- _What you need to do_: Omit all pictures and transcribe only the lines in the entries below that run from the line with "Consultant: Recognition is" through the line with "Client: I only".
⟨
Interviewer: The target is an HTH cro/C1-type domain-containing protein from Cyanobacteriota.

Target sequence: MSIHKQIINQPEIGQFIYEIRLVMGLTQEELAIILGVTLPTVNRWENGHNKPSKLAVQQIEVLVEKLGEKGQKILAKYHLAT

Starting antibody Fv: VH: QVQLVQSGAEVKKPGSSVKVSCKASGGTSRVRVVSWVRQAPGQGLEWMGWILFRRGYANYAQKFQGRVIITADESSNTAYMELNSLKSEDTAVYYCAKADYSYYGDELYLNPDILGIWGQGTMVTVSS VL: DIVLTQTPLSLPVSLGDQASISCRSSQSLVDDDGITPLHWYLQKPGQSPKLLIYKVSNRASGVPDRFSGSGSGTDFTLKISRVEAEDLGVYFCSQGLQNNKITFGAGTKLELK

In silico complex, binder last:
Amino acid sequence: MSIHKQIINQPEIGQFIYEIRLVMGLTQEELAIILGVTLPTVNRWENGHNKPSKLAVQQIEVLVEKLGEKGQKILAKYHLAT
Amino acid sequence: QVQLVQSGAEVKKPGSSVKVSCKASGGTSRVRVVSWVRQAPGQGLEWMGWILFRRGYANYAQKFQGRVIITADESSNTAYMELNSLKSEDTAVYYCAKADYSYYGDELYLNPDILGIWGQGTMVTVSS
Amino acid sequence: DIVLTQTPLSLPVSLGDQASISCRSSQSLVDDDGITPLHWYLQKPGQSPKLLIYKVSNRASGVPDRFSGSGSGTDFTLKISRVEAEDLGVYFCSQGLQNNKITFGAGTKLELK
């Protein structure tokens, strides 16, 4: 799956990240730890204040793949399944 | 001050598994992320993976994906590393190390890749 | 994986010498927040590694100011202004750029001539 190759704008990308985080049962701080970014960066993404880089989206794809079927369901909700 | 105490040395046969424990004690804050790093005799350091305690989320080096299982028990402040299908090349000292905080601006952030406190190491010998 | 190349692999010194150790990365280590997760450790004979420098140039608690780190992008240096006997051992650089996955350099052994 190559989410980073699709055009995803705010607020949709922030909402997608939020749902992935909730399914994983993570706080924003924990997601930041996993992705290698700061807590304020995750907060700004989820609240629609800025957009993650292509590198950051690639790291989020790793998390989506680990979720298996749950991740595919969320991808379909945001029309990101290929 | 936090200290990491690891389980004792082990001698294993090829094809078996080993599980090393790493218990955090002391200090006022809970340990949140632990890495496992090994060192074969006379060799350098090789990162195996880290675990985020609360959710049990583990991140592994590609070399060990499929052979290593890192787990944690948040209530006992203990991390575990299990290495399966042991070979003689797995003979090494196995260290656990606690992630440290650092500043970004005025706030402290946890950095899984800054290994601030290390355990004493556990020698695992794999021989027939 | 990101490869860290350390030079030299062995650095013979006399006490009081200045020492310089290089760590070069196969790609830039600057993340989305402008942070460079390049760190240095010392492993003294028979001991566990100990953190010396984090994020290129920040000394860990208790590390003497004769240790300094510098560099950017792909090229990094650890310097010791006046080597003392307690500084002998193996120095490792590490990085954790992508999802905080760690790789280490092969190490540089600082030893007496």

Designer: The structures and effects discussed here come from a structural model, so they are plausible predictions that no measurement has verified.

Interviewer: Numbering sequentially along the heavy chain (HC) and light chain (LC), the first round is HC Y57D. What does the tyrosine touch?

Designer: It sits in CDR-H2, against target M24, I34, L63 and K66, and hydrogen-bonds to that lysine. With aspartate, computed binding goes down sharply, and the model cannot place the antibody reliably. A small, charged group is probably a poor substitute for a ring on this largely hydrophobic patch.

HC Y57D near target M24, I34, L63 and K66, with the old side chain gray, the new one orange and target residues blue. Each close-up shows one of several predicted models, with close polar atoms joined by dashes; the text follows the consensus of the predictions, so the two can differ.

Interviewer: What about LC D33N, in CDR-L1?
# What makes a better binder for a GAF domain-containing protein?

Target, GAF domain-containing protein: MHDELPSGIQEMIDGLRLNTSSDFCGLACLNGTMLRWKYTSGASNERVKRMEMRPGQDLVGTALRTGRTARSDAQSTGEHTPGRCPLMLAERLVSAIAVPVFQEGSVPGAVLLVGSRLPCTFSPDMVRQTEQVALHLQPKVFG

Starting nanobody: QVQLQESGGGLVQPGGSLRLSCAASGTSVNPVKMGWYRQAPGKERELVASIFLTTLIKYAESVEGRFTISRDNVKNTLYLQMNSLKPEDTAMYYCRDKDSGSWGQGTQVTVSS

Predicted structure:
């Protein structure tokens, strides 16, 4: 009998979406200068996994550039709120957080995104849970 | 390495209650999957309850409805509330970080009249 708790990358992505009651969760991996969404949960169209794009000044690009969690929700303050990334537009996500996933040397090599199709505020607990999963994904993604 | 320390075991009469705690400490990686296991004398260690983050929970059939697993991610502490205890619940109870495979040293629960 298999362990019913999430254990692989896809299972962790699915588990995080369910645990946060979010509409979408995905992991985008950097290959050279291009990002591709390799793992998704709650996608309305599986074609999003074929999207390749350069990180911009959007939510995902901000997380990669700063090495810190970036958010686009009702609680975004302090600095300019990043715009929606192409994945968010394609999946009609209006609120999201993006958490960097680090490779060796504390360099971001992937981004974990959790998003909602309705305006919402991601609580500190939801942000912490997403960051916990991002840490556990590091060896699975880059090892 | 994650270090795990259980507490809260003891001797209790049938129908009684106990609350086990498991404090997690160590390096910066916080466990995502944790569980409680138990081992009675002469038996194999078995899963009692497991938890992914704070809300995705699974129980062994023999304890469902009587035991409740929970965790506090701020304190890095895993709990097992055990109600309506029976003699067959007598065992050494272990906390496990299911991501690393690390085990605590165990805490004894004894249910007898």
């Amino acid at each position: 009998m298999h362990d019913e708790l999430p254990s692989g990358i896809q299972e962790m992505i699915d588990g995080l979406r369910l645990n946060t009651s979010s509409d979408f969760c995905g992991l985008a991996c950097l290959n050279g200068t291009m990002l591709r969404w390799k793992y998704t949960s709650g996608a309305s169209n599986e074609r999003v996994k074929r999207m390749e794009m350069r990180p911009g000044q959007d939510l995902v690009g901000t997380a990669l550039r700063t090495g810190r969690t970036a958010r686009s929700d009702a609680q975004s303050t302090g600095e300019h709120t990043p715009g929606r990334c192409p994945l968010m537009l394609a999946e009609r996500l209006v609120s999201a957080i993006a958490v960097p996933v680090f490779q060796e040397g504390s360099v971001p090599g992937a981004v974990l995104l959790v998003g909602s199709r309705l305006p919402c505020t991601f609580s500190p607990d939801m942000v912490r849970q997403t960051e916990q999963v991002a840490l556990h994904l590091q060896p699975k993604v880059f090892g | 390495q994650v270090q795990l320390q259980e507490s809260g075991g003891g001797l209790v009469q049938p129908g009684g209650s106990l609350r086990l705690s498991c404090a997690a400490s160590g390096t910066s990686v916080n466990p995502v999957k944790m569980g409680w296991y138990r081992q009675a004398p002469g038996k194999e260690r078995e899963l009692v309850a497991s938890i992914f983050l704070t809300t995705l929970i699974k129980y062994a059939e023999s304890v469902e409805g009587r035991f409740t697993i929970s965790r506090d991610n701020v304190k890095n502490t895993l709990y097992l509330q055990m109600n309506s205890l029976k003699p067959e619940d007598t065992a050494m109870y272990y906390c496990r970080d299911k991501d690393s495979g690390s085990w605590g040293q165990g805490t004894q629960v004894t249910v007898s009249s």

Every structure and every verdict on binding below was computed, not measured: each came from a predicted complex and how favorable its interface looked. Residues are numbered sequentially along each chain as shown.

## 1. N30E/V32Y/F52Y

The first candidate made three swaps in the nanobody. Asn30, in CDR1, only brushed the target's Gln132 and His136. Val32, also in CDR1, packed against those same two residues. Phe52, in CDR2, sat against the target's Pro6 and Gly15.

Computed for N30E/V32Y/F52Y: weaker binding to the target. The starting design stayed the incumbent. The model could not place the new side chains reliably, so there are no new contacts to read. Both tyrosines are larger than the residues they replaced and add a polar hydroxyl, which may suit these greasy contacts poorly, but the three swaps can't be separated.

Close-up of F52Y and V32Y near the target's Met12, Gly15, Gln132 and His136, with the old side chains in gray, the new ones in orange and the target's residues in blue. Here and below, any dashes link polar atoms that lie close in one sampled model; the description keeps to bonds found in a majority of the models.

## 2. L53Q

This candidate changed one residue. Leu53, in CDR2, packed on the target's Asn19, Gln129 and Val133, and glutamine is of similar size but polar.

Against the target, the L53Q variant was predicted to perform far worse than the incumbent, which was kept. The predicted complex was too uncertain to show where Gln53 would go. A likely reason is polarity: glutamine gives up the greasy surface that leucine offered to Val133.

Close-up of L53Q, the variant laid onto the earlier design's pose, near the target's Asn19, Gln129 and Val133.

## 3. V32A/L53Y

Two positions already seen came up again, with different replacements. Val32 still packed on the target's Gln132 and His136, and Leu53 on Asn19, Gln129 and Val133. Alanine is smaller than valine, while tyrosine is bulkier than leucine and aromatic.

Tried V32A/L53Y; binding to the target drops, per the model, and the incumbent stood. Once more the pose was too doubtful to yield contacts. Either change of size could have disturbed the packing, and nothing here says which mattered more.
⟩
⟨
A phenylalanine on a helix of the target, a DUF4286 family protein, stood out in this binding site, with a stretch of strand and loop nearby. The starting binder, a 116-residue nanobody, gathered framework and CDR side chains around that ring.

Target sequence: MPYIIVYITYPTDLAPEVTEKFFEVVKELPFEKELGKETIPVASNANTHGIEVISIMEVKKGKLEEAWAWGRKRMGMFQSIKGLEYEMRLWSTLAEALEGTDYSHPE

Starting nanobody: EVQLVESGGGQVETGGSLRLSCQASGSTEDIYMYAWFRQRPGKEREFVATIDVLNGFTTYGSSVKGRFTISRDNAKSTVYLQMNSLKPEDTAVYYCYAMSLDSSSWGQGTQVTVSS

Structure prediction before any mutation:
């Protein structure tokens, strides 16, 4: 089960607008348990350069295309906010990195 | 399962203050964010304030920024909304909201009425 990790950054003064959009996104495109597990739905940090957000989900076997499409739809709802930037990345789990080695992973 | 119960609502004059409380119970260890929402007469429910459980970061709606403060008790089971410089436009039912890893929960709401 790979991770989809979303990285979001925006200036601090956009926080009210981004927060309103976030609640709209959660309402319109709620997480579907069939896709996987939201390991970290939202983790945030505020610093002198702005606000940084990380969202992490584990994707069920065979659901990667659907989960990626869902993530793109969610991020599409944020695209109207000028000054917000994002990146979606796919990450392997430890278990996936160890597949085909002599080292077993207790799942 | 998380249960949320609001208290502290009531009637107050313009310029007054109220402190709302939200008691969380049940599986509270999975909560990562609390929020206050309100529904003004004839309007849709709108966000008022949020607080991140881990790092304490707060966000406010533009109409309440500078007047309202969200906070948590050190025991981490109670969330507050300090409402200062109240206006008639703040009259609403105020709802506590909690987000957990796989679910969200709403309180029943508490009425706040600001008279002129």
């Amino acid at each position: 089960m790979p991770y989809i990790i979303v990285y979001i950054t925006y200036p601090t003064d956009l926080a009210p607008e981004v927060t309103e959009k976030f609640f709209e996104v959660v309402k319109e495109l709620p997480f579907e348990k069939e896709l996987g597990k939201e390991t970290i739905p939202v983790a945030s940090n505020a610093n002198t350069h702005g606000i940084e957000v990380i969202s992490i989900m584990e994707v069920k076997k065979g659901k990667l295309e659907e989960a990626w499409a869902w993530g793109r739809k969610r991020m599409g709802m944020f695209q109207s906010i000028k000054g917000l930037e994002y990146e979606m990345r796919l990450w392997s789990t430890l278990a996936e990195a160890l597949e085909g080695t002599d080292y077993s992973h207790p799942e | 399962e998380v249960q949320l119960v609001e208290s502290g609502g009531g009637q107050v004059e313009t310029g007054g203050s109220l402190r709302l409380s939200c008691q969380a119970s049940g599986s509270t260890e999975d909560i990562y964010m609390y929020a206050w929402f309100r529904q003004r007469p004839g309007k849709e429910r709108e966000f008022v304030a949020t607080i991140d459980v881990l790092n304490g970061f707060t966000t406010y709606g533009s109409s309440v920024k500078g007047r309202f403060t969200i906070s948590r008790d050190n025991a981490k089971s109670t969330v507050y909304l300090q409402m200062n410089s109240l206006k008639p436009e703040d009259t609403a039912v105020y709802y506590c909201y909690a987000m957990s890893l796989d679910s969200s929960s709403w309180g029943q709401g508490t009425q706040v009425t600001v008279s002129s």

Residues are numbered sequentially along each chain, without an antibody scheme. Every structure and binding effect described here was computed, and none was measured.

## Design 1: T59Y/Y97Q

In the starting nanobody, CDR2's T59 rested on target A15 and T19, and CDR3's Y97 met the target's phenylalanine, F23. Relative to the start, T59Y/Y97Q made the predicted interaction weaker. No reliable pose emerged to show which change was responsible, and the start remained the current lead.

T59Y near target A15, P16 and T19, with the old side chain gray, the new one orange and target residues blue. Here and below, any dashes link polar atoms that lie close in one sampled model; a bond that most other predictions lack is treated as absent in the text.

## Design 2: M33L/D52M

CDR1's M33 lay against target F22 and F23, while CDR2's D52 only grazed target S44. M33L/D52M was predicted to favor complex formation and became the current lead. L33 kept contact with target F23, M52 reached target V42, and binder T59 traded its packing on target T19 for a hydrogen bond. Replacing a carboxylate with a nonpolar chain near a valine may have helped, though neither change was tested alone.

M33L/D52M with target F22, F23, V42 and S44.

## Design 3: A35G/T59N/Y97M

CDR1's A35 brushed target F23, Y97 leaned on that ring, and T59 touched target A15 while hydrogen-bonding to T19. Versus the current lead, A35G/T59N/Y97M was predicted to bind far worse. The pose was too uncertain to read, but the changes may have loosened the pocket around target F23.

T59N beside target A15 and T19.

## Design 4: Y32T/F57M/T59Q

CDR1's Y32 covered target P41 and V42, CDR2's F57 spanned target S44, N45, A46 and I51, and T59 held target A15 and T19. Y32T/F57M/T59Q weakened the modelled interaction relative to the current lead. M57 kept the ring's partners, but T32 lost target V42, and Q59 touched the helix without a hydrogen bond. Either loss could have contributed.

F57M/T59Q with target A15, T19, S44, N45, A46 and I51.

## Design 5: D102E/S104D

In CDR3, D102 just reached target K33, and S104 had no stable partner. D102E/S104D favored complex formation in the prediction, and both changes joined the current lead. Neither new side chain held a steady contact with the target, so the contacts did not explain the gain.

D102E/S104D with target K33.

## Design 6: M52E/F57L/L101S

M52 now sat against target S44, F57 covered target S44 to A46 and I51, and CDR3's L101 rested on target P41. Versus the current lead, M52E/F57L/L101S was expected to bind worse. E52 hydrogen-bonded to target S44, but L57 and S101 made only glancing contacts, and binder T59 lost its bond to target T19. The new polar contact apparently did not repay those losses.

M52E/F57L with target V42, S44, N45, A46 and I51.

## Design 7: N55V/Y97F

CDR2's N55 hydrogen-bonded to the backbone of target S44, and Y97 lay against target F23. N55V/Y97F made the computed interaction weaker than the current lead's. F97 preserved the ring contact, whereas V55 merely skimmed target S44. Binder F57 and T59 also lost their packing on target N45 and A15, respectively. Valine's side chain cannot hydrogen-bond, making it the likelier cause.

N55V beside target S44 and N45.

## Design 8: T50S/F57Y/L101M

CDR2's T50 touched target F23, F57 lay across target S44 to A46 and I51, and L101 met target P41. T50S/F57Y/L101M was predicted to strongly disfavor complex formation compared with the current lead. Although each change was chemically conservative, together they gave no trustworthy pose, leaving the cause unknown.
⟩
⟨
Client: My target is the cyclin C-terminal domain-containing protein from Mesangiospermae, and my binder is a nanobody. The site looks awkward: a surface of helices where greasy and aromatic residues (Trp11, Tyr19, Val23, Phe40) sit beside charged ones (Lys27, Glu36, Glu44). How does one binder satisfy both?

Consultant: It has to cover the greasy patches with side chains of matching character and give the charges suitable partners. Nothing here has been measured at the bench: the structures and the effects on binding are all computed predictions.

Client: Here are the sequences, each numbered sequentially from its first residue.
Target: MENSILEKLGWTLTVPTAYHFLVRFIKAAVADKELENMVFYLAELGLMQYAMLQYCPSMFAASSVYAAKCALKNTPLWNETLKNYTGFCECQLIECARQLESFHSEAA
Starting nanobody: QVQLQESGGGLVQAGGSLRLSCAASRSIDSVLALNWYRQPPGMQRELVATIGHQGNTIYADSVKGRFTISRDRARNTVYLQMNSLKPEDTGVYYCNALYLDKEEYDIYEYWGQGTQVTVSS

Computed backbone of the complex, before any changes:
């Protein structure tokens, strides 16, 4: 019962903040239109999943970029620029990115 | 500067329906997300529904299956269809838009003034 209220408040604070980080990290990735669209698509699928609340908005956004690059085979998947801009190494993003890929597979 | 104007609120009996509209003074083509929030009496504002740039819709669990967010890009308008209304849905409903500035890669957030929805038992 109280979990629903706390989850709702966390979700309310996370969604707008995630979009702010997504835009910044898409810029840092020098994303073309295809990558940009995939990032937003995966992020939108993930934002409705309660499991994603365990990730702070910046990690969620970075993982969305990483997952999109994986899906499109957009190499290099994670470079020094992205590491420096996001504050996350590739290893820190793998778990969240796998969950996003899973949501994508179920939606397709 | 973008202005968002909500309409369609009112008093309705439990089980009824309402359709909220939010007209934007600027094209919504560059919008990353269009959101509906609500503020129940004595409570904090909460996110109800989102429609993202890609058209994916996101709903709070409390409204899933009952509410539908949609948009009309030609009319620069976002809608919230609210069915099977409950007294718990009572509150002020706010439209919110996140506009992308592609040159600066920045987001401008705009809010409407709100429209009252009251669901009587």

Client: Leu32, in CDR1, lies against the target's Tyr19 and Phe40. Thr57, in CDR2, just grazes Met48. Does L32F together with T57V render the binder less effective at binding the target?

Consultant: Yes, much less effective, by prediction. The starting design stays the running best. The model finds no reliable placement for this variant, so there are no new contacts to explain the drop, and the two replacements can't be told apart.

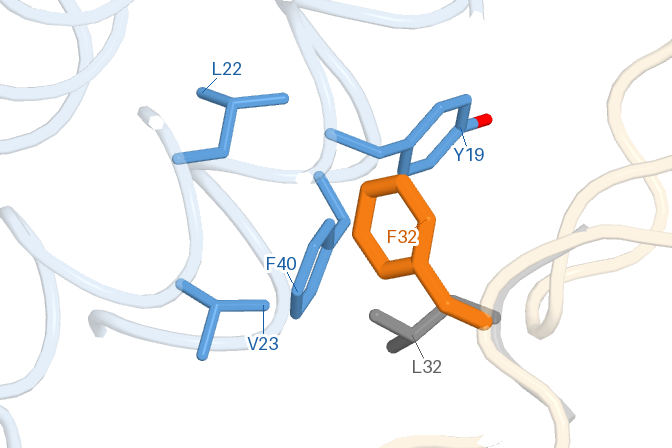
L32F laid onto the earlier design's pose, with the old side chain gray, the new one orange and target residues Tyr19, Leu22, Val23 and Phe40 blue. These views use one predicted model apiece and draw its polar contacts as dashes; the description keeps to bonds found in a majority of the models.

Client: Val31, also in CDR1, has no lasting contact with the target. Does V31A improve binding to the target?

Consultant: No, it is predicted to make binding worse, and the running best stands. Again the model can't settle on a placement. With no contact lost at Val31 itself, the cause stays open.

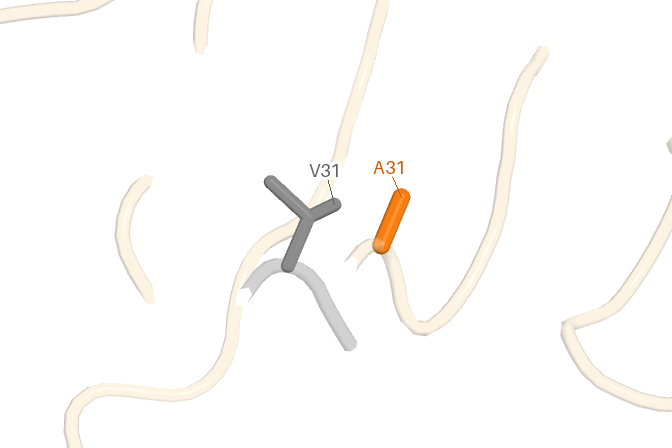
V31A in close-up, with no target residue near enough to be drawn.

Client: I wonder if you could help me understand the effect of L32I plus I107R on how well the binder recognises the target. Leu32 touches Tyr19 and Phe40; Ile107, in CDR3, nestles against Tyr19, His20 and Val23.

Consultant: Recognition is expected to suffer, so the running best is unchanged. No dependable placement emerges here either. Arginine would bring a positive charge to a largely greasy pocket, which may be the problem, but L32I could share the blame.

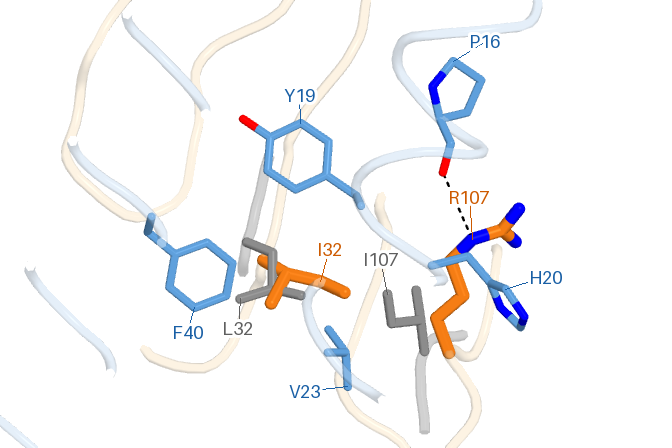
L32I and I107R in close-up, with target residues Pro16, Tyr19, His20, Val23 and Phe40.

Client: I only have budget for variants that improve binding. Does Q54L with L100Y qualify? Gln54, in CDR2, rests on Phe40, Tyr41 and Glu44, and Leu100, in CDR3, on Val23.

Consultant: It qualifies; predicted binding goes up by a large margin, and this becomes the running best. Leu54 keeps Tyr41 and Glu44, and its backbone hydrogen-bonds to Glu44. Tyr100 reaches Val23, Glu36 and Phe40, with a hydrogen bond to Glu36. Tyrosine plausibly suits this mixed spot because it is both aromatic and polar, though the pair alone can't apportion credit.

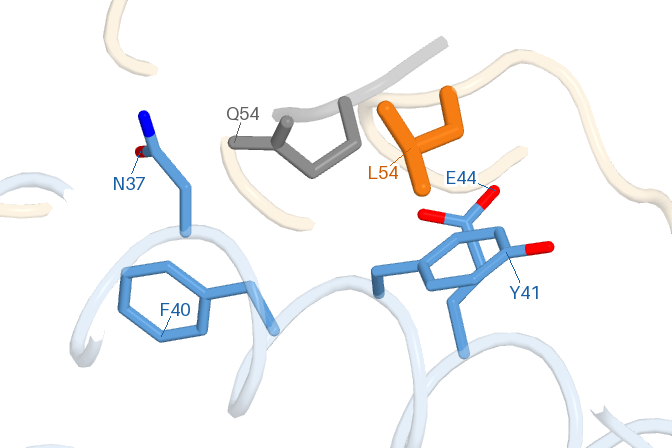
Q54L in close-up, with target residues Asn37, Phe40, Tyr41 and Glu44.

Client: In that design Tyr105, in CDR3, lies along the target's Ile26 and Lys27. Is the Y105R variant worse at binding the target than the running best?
⟩
- _Output for this exercise_:
Consultant: Recognition is expected to suffer, so the running best is unchanged. No dependable placement emerges here either. Arginine would bring a positive charge to a largely greasy pocket, which may be the problem, but L32I could share the blame.

L32I and I107R in close-up, with target residues Pro16, Tyr19, His20, Val23 and Phe40.

Client: I only have budget for variants that improve binding. Does Q54L with L100Y qualify? Gln54, in CDR2, rests on Phe40, Tyr41 and Glu44, and Leu100, in CDR3, on Val23.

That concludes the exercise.